Anti-racism data legislation becomes law

Indigenous and Black people, and people of colour, are another step closer to having better access to government programs and services as the historic Anti-Racism Data Act is enshrined in B.C. law.

The Anti-Racism Data Act, introduced on May 2, 2022, passed unanimously through the legislative assembly and received royal assent on June 2, 2022. In partnership with Indigenous Peoples and racialized communities, the Province is now beginning the work to collect intersectional demographic data, such as age, gender identity and ethnic origin. This will help break down barriers and better identify interconnected issues, such as economic status, employment and outcomes in health care.

“We know that some racialized people are hesitant to share their personal information with government because of its history of colonialism and oppressing people of colour. That’s why we’re working in partnership with Indigenous and Black people, and people of colour, to develop ways to collect voluntary data safely,” said Rachna Singh, Parliamentary Secretary for Anti-Racism Initiatives. “Keeping community members at the heart of our work is central to achieving this goal. It is only by working in partnership with communities that we can create trust and build transformative programs that truly support everyone in this province.”

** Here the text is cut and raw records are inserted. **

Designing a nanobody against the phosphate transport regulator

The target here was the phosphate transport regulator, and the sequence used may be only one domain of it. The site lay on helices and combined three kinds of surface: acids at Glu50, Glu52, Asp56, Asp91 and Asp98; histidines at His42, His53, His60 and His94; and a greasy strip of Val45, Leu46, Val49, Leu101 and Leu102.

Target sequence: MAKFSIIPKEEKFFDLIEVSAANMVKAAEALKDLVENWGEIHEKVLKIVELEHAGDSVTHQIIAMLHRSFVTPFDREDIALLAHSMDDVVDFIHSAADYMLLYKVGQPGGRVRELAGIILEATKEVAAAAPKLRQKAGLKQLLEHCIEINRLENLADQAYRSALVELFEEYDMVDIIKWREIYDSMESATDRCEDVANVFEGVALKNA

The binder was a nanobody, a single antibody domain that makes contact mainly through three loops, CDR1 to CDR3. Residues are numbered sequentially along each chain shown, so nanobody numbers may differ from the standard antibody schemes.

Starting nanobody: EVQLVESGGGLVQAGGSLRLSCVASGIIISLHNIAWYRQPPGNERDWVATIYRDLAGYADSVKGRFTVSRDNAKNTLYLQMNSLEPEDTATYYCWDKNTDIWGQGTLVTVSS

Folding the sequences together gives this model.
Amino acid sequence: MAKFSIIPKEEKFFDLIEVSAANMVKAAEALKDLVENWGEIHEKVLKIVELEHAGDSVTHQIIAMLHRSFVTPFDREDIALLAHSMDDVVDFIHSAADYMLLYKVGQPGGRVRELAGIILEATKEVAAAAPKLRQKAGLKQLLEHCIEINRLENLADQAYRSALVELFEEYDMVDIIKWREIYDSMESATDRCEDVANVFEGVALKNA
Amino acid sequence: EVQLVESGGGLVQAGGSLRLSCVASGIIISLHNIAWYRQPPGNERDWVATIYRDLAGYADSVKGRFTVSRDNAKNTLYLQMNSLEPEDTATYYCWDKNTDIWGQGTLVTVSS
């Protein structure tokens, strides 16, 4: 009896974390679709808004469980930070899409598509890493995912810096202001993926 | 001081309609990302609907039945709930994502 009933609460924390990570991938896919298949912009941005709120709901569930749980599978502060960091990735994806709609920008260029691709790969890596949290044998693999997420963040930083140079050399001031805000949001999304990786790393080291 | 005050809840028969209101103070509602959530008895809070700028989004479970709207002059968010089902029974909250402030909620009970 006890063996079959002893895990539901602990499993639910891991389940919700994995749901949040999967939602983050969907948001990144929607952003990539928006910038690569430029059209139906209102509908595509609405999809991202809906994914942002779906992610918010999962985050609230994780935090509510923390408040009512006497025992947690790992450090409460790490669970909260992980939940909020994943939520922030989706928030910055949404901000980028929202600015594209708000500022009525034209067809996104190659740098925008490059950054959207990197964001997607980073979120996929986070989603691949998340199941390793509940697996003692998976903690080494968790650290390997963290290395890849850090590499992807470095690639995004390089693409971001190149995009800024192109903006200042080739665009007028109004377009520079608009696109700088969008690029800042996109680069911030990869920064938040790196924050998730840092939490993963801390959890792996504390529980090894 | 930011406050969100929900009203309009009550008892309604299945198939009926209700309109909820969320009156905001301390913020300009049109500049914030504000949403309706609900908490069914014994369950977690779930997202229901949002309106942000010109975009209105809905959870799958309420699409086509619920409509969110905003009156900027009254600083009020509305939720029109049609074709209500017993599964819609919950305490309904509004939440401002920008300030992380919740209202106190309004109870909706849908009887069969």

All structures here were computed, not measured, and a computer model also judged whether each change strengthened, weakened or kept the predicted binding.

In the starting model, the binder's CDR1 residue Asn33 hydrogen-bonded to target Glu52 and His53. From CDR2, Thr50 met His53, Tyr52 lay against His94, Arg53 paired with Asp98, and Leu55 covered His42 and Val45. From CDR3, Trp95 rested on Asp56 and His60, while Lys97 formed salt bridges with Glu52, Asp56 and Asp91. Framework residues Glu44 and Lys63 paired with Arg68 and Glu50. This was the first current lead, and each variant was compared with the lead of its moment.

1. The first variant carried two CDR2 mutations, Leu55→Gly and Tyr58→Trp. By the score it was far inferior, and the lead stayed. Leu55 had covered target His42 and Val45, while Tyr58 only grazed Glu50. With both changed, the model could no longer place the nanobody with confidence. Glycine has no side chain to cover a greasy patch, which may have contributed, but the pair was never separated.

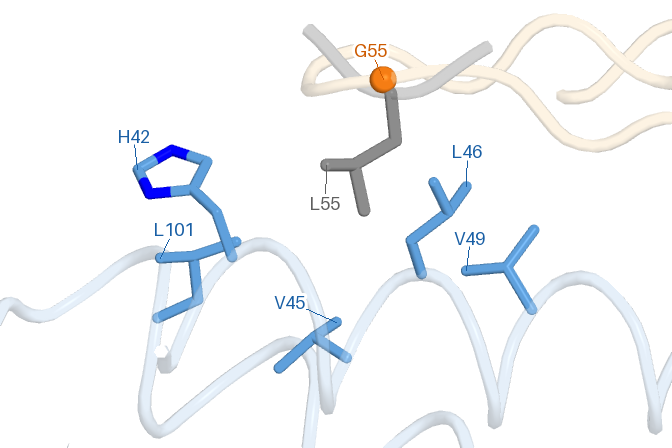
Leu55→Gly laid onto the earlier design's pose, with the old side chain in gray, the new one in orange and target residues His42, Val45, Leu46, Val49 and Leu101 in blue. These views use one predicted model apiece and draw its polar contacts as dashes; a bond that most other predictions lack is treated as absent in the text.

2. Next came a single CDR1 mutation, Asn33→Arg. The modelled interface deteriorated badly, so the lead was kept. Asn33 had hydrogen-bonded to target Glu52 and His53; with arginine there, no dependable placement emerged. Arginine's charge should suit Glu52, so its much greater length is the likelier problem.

To support the collection of demographic data, a new anti-racism data committee will be formed in the coming months. This committee will bring together community members to collaborate with government to determine key research priorities and how to gather data to identify and eliminate systemic racism in the public sector.

By the end of the year, a voluntary population survey will be conducted by BC Stats. Statistics from this survey will be released along with defined research priorities in summer 2023.

“The data collected through the new Anti-Racism Data Act will shine a light on where barriers exist in government programs so that, together with racialized communities, we can make improvements and create a more equitable province for everyone,” said David Eby, Attorney General.

Under the act, safeguards and protections will be put in place to protect data and make sure the information is used to help communities. Government ministries will be required to follow careful guidelines around how data is shared, with information to be released publicly each year to support and advance racial equity.

“Communities have told us repeatedly how important it is that this data is not used to further perpetuate existing harms or unintentionally create new harms,” said Lisa Beare, Minister of Citizens’ Services. “Transparency and accountability are at the centre of this legislation, with Indigenous Peoples and racialized communities involved at every step of the way so that they know why data is being collected and how it’s being used to break down barriers, improve programs and dismantle systemic racism.”

The Province will continue to engage with Indigenous Peoples and racialized communities to support the implementation of the Anti-Racism Data Act and dismantle systemic racism in B.C. This new act is part of government’s anti-racism work to build a better, more inclusive province for everybody.